Christian Albrecht von Benzon (11 July 1816, in Copenhagen – 3 September 1849, in Paris) was a Danish painter.

==Life==
=== Early life ===
He was the son of the royal kammerjunker Jakob von Benzon (who owned estates in Christiansdal, Tirsbæk and Ågård) and Sophie Catharine Holm, an opera singer at the Danish Royal Theatre. This made him part of the prominent Benzon family at Funen.

He took up an artistic career relatively late, after encouragement from an uncle, and studied at the Royal Danish Academy of Fine Arts in Copenhagen from 1833 to 1836, though he won no medals there. In 1835 he painted a portrait of Hans Christian Andersen (now in the Museum of National History at Frederiksborg Castle) – its subject called it "quite atrocious", though Weger used an engraving of it as the frontispiece for the edition of Andersen's writings which he published in Leipzig. Benzon also exhibited portraits, genre paintings and one history painting in Leipzig from 1836 to 1846.

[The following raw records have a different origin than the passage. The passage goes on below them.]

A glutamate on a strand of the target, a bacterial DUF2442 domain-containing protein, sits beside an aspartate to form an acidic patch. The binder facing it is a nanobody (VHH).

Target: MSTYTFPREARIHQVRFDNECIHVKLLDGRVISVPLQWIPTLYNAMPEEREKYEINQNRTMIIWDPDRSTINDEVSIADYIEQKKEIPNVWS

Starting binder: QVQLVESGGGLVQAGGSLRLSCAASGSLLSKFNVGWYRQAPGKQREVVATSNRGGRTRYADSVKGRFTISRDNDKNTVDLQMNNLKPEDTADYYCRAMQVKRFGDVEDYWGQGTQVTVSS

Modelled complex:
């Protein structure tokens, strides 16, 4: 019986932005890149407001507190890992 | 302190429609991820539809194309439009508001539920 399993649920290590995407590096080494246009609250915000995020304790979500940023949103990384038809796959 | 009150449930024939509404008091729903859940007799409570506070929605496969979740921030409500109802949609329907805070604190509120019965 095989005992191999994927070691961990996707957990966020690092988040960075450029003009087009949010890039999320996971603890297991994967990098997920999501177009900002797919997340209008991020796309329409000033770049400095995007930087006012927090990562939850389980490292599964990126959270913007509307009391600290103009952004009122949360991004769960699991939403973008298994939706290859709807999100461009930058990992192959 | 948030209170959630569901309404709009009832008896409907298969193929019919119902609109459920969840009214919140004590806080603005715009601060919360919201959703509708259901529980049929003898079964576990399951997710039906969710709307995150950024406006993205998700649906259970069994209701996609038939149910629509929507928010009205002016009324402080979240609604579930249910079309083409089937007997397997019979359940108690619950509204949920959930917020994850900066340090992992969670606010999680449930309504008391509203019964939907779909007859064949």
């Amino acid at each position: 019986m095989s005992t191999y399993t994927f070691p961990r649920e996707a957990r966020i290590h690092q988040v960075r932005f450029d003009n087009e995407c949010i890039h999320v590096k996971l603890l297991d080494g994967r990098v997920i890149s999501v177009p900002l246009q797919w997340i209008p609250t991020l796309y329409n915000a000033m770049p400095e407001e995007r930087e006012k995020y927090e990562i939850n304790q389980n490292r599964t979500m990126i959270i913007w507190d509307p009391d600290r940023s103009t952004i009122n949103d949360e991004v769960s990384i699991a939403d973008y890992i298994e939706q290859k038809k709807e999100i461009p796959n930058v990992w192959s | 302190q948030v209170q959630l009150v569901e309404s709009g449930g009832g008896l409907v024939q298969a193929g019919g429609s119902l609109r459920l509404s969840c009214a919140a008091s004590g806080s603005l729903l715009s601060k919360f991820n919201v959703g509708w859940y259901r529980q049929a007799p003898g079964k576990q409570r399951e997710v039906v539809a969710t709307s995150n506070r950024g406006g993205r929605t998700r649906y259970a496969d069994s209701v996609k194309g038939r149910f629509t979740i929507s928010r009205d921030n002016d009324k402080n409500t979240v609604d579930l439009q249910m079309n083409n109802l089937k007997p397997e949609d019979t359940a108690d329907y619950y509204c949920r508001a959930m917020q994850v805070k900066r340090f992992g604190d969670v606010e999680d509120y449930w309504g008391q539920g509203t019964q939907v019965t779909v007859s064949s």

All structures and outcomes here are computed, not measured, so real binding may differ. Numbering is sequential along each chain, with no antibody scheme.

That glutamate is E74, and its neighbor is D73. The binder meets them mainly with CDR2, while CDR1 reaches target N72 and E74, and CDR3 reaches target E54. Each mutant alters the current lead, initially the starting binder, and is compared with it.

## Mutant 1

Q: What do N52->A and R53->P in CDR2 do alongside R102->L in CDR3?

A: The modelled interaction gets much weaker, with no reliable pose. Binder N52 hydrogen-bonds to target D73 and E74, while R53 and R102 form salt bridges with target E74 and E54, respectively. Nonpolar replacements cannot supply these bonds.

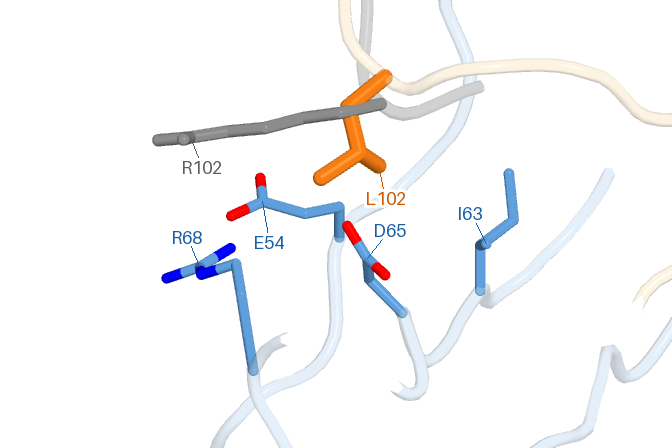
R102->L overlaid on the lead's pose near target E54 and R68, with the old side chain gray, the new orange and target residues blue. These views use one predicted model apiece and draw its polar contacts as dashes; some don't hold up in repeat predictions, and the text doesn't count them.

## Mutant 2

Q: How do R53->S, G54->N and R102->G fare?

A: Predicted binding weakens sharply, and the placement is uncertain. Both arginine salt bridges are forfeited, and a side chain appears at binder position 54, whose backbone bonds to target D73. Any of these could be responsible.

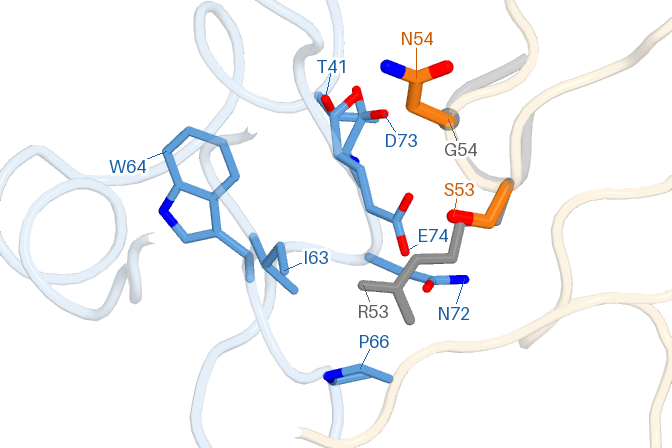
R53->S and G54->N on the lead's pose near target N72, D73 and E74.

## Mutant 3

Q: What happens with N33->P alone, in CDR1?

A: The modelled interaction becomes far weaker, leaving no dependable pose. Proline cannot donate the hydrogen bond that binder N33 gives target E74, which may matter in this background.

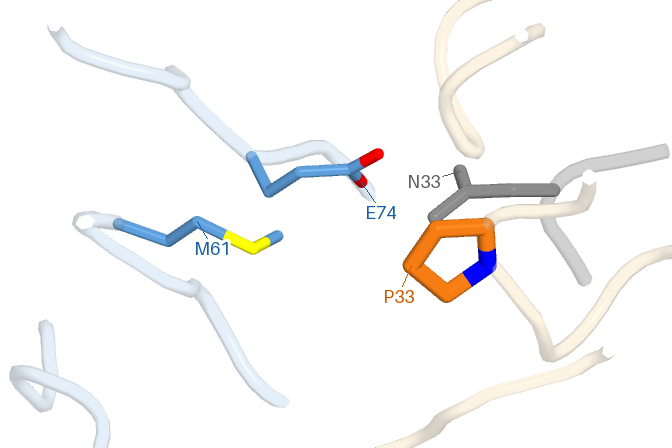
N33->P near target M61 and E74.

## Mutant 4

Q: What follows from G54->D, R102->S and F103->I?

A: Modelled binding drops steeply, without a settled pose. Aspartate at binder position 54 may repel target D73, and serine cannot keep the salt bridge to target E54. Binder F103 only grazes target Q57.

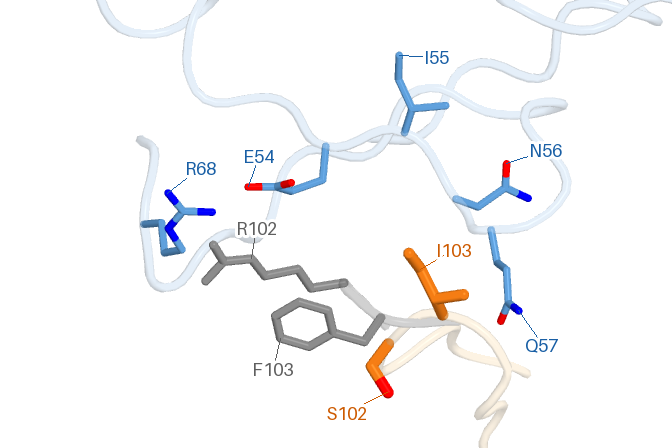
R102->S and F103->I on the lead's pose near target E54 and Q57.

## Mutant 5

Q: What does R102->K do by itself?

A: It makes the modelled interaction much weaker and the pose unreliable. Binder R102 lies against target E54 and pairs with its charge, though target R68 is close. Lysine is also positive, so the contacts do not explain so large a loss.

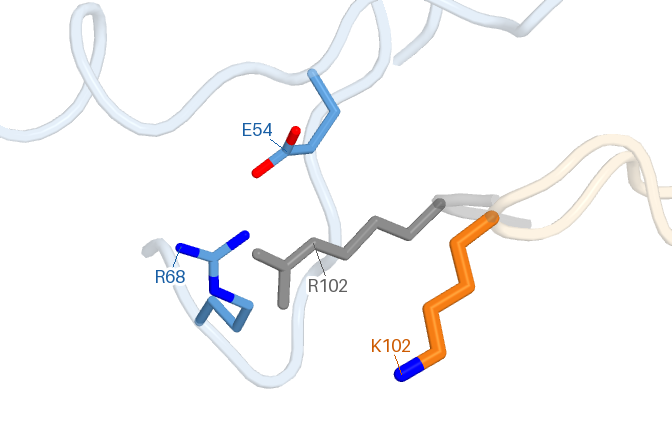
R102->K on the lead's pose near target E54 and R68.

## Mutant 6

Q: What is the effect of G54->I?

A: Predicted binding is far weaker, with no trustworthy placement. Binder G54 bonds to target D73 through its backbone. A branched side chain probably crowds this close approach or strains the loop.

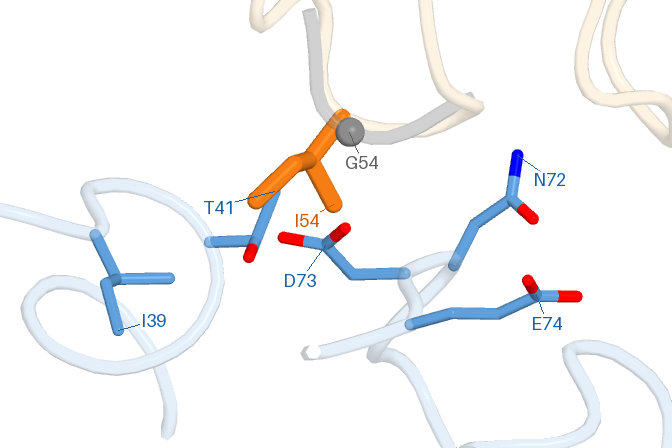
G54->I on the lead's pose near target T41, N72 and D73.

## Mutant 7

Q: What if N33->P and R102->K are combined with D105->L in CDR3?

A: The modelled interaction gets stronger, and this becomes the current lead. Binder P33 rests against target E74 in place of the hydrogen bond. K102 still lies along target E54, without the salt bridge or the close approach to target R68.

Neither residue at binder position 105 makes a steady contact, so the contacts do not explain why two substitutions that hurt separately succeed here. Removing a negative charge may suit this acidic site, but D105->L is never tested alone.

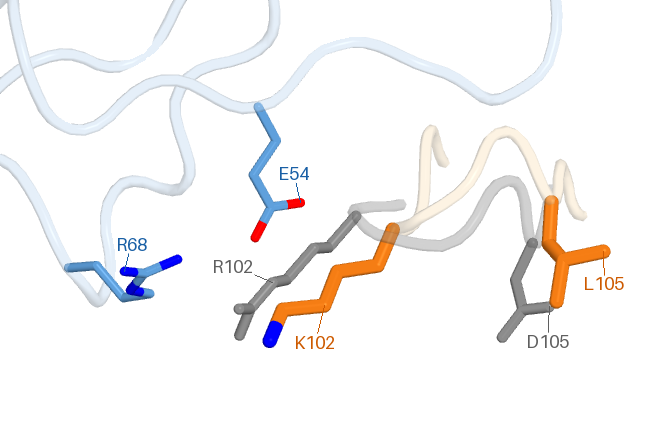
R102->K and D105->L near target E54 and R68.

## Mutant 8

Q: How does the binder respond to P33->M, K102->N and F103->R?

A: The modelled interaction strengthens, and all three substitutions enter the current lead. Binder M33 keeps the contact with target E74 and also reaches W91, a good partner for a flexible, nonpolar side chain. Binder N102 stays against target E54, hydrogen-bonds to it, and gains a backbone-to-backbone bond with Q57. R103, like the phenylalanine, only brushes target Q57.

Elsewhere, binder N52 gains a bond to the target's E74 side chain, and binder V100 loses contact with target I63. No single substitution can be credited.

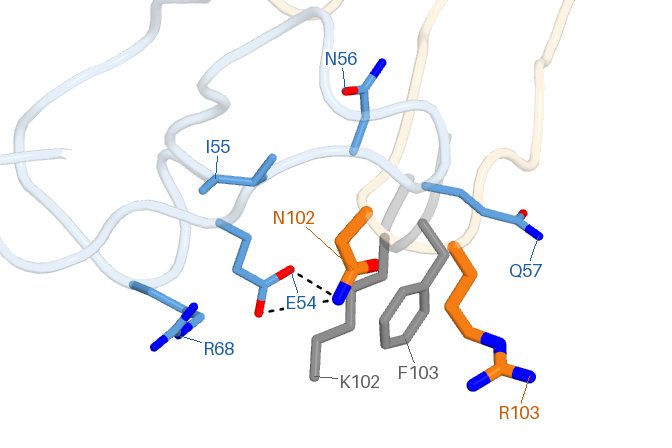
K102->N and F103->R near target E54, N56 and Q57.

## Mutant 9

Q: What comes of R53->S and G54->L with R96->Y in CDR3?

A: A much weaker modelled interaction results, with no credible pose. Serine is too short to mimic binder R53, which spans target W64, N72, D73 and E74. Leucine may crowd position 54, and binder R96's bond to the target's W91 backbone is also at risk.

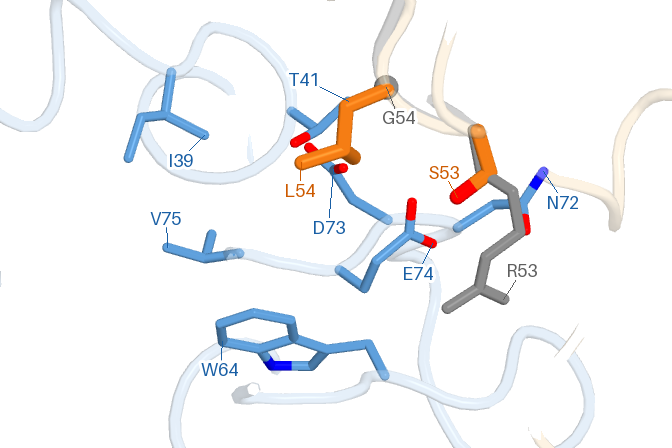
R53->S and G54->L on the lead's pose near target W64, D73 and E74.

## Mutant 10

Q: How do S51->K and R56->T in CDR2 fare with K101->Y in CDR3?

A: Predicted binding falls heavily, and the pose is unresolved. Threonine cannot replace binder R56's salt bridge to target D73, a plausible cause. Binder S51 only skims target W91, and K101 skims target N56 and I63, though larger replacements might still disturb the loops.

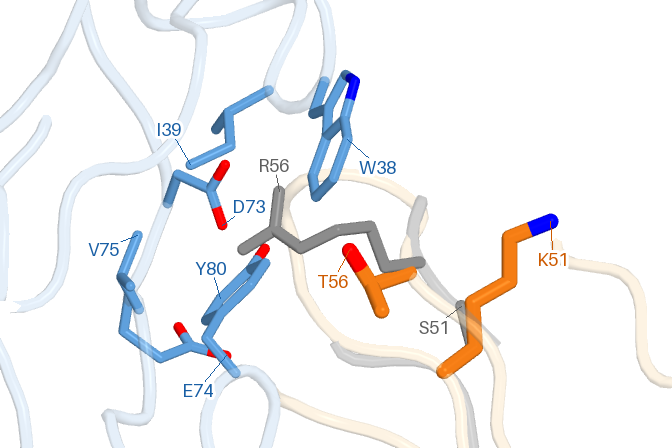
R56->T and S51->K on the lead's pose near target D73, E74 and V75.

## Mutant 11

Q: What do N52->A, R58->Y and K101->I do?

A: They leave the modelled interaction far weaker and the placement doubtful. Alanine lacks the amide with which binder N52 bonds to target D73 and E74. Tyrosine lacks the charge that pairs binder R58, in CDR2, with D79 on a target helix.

=== Success in Düsseldorf and Paris ===
Encouraged by his professor J.L. Lund, in 1840 or 1841 Benzon travelled to Düsseldorf, where he married the painter Marie Therese Hubertine Rosalie Cazin – their home became the most brilliant cultural hub in the city according to the painter Elisabeth Jerichau Baumann. He sent back two paintings to Denmark from the city – in 1842 The Last Confession (also known as A Sinner on His Deathbed or The Death of Don Juan) and in 1844 The Death of Saint Canute.

In 1845 he travelled to Paris, from which he sent back The Norman Lord Hastings occupying an Italian city by stealth for the 1846 Charlottenborg Spring Exhibition. He also won a gold medal from Louis Philippe for Louis IV of France recognizing Richard I and his successors as dukes of Normandy in Rouen in the presence of Harald Bluetooth. However, he ended up in debtors' prison in Paris, where he died of cholera on 30 September 1849.

He belonged to the Düsseldorf School, which was rejected back in Denmark by the art historian N.L. Høyen due to its dark brown tone and palette.

== Works ==
- Portrait of H.C. Andersen (1835, Det Nationalhistoriske Museum på Frederiksborg Slot)
- Death of Saint Canute (1843, Funen's Art Museum)
- The Norman Lord Hastings occupying an Italian city by stealth (1846)
- Louis IV of France recognizing Richard I and his successors as dukes of Normandy in Rouen in the presence of Harald Bluetooth (Hôtel de Ville, Rouen)

He is also represented in Denmark's Royal Collection.